Matodzi declined to comment yesterday, saying: “I have no comment on anything that has to do with VBS.”

The chief executive officer of MML Food Services, Ronald Letsoalo, and Birchwood Hotel & OR Tambo Conference Centre director Jazzman Mahlakgane ignored repeated requests for comment.

The senior executive also revealed that the system had to be programmed to allow the R3 million to go off and be available in the next bank immediately.

“We had to make the payment with RTC [real time clearance]. The intention was to silence SACP leaders from exposing Gupta accounts with VBS,” the senior executive told City Press.

According to the senior executive, a branch manager has the authority to make a payment of up to R1 million.

Any amount above that has to be authorised by the senior executives at the corporate office level.

Another insider within VBS said it appeared that the SACP leaders and VBS executives reached an agreement that R3 million would be paid to cover the costs of the SACP’s national congress.

“It means that there was a prior arrangement. Delegates at the SACP congress enjoyed water and food paid for by VBS,” the insider said.

The senior executive said all the transactions done by the branch manager were ordered by Matodzi.

“He would say to the branch manager via WhatsApp or telegram [a secure communications mechanism]: ‘Pay this much to this account.’ All the things the branch manager had paid for were because he got an instruction from Matodzi.”

The senior executive said the branch manager told investigators about the payment that was made on behalf of the SACP.

“They interviewed him. He told them about the payment he was ordered to make on behalf of the SACP. They omitted to mention that SACP benefited from VBS in the report.”

However, SACP national spokesperson Alex Mashilo denied that the party received money from VBS or Vele Investments.

When asked yesterday about the sponsors of the SACP’s national congress last year, Mashilo said: “It comes across as a generally fishing question to ask who has ever made a donation to the SACP.

“At its special national congress held in July 2015, the SACP published a financial report for the period dating back to its 13th national congress held in July 2012.

"The report published a number of details, including an assessment of SACP membership fees and levies. It also identified a number of donors, of whom the core are trade unions.

"The next financial report, which was made available at the 14th national congress of the party in July 2017, categorised the sources of income received with due regard to the rights of all parties.”

Mashilo said that the party’s record spoke for itself.

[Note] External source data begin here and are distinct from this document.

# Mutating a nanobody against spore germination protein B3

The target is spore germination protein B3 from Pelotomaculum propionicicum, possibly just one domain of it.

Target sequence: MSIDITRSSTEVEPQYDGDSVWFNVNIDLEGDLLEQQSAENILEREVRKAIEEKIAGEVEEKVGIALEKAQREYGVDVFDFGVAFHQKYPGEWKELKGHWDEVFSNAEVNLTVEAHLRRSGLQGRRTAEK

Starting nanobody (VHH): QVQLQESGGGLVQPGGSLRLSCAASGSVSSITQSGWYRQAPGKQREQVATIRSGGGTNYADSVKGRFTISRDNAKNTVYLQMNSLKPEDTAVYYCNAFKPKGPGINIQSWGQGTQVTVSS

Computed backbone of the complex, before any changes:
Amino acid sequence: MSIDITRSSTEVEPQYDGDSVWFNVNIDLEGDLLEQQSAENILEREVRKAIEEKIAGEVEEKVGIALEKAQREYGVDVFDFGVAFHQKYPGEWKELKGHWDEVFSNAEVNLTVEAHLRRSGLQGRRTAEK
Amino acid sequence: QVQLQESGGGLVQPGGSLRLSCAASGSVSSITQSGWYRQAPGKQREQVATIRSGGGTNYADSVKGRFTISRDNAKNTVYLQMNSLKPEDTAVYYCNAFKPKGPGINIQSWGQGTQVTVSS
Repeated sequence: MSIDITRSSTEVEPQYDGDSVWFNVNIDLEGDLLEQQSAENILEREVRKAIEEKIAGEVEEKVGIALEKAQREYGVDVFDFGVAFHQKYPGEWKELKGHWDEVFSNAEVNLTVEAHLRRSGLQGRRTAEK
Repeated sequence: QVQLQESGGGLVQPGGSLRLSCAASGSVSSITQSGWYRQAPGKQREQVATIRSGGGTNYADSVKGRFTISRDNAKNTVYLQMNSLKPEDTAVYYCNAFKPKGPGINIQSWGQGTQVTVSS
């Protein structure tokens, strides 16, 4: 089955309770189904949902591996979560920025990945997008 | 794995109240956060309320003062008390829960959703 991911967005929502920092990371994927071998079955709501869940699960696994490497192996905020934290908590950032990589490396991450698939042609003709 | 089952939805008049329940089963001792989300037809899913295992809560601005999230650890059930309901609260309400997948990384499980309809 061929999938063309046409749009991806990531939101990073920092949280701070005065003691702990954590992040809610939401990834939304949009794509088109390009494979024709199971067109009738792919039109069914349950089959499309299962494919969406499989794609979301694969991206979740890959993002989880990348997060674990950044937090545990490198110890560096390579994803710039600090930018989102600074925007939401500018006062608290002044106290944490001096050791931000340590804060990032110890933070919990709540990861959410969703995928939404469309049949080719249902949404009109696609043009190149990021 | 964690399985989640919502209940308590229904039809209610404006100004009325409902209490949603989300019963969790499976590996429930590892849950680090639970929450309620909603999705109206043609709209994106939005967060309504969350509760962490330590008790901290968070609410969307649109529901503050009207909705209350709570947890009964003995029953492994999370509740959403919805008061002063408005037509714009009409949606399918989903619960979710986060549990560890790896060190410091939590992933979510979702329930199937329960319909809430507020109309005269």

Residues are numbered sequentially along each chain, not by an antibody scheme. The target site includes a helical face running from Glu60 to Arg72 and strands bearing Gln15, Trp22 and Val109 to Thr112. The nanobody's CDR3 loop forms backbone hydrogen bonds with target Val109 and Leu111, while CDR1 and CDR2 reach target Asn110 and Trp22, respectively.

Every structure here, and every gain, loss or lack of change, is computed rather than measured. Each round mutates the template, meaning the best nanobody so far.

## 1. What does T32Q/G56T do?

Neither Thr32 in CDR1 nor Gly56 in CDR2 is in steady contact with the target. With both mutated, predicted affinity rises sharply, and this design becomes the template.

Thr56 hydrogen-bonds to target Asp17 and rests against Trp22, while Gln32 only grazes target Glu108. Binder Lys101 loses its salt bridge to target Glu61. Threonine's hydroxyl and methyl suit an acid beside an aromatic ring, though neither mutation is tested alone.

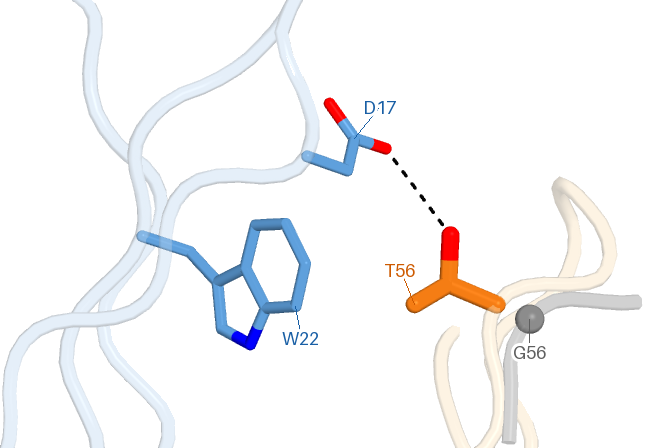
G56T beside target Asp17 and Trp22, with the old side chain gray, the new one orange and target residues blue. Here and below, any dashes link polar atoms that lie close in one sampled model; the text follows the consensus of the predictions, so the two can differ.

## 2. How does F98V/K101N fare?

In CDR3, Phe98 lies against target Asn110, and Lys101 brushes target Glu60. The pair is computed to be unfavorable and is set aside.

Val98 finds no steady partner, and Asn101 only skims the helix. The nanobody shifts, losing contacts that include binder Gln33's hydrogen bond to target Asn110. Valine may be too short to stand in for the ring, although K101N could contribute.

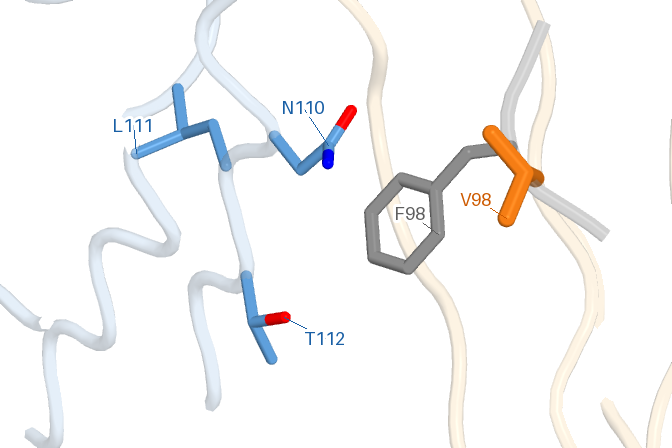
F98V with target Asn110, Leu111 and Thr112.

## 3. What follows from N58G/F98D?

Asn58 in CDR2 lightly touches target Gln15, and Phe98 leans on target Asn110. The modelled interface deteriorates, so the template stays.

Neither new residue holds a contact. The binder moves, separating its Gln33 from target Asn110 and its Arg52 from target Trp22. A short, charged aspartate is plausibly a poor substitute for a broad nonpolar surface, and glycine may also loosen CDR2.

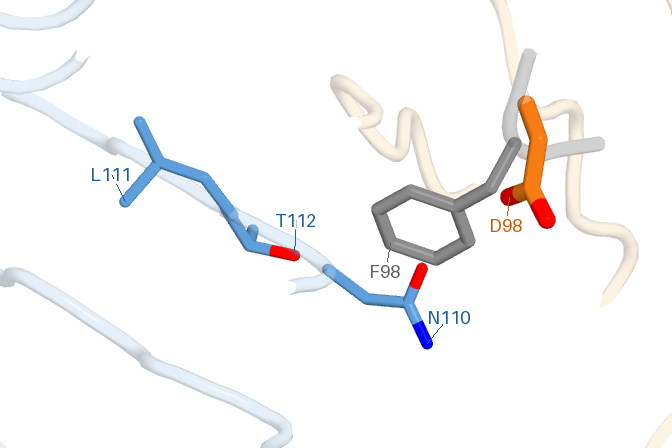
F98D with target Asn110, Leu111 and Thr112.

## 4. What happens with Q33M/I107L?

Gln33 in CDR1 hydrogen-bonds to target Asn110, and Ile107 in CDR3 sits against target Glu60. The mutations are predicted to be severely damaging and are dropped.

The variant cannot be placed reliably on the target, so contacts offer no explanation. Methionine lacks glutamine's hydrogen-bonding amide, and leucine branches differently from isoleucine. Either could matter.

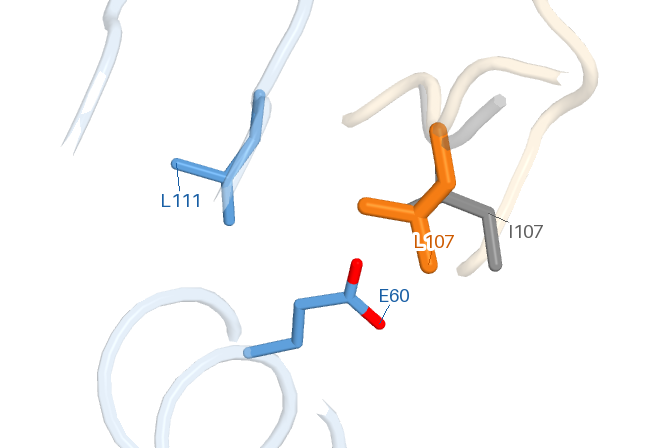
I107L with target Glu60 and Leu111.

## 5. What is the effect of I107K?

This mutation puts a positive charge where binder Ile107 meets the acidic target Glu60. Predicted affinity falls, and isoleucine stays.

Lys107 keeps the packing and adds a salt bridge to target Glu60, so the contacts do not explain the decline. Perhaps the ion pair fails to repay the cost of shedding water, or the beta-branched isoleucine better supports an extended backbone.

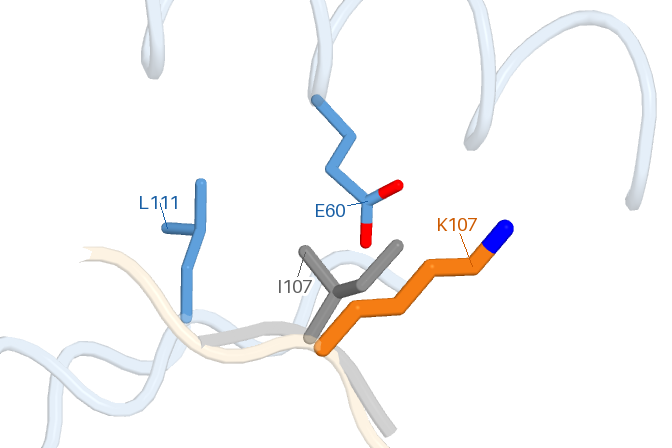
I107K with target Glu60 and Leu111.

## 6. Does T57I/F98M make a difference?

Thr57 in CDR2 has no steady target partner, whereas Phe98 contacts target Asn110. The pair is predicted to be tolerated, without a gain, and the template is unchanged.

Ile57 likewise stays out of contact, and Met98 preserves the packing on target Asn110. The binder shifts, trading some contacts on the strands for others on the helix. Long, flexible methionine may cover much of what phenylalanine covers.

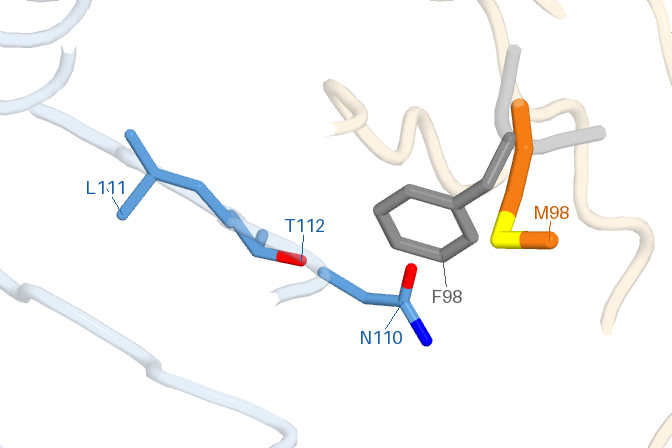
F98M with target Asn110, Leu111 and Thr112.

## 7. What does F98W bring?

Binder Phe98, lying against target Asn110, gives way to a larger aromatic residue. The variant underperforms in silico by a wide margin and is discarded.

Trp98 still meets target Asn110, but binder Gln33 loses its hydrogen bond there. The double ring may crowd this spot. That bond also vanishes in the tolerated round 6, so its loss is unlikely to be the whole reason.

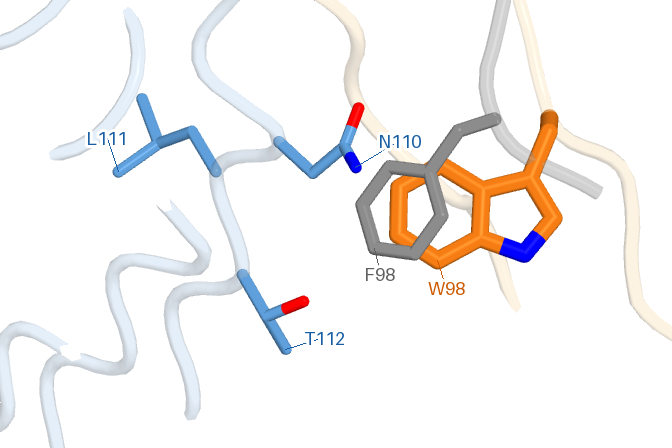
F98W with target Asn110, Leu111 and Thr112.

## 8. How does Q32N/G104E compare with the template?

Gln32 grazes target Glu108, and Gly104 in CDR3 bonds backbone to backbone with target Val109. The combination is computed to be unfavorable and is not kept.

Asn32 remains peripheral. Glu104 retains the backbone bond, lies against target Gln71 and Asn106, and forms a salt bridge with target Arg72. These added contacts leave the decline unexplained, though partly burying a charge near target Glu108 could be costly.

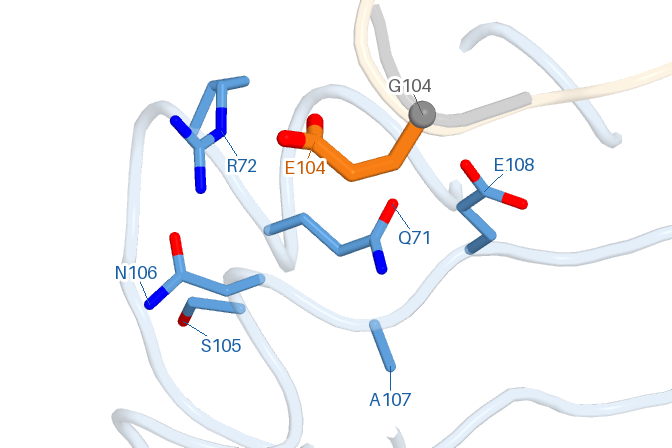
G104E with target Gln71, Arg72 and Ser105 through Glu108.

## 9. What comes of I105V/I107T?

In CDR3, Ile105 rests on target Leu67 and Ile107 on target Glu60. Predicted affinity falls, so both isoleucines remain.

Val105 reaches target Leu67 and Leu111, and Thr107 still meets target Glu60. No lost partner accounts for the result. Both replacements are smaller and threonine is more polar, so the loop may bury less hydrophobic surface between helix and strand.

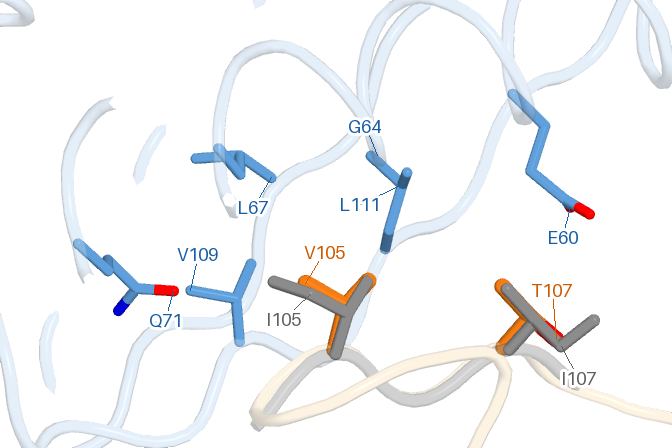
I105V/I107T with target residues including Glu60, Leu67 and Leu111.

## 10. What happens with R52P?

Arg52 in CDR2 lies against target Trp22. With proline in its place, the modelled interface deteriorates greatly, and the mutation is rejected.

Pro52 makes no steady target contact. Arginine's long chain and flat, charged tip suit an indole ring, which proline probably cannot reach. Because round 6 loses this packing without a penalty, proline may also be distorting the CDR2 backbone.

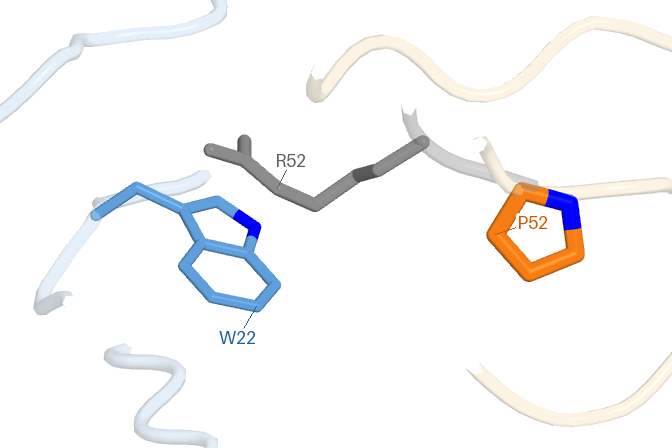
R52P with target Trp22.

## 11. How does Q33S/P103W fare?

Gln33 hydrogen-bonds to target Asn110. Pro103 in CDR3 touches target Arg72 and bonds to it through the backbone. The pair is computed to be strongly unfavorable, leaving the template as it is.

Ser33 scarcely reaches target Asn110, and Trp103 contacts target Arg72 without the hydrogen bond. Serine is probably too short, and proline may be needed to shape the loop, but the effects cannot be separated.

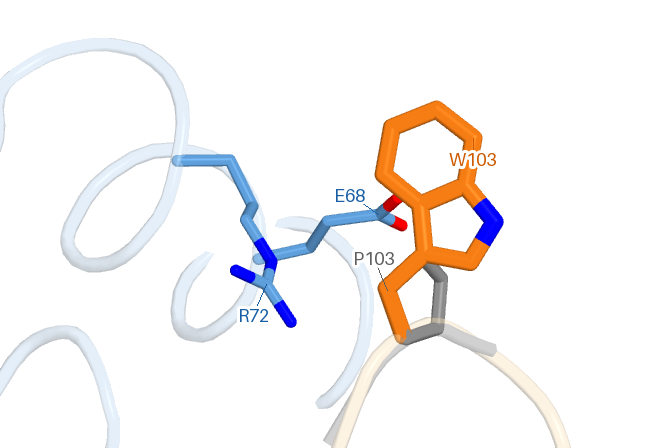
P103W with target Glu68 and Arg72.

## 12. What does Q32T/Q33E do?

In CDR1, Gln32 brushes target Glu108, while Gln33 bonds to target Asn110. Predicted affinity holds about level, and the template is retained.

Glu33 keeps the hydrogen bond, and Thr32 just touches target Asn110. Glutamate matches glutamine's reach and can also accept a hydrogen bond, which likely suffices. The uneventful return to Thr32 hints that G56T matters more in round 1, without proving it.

“It is utterly unfair to make a sweeping allegation against SACP leaders. The SACP has many leaders. The allegation is obviously senseless 
and dismissed with contempt.

"The SACP is on record [as saying] that, should any incontrovertible evidence of corruption involving the complicity of its members emerge in any scenario, the party will take decisive against that member,” he said.

This week, the SACP in Limpopo suspended its provincial secretary and former Capricorn District Municipality mayor Gilbert Kganyago, whose council illegally deposited R60 million into VBS when he was in charge.

Mashilo said the party had been consistently vocal against the Guptas.

“It is common knowledge that the SACP has been consistently vocal and mobilising against the Guptas’ capture of state authorities in particular and capture of the state in general. The party will not stop, but deepen this just struggle,” Mashilo said.

Matodzi, along with his co-directors and his friend Robert Madzonga, stands accused of facilitating the looting of nearly R2 billion at VBS.

ANC leaders, notably ANC Limpopo deputy chairperson and Vhembe District Municipality mayor Florence Radzilani and treasurer Danny Msiza were also implicated in the Motau report into the VBS scandal.

Radzilani is mentioned in the Motau report as having complained that she “only” received R300 000 for ensuring that millions deposited by the Vhembe District Municipality into VBS were not withdrawn.

Radzilani wrote to ANC secretary-general Ace Magashule last week to deny any involvement in the VBS investment.

Msiza is challenging the report in court.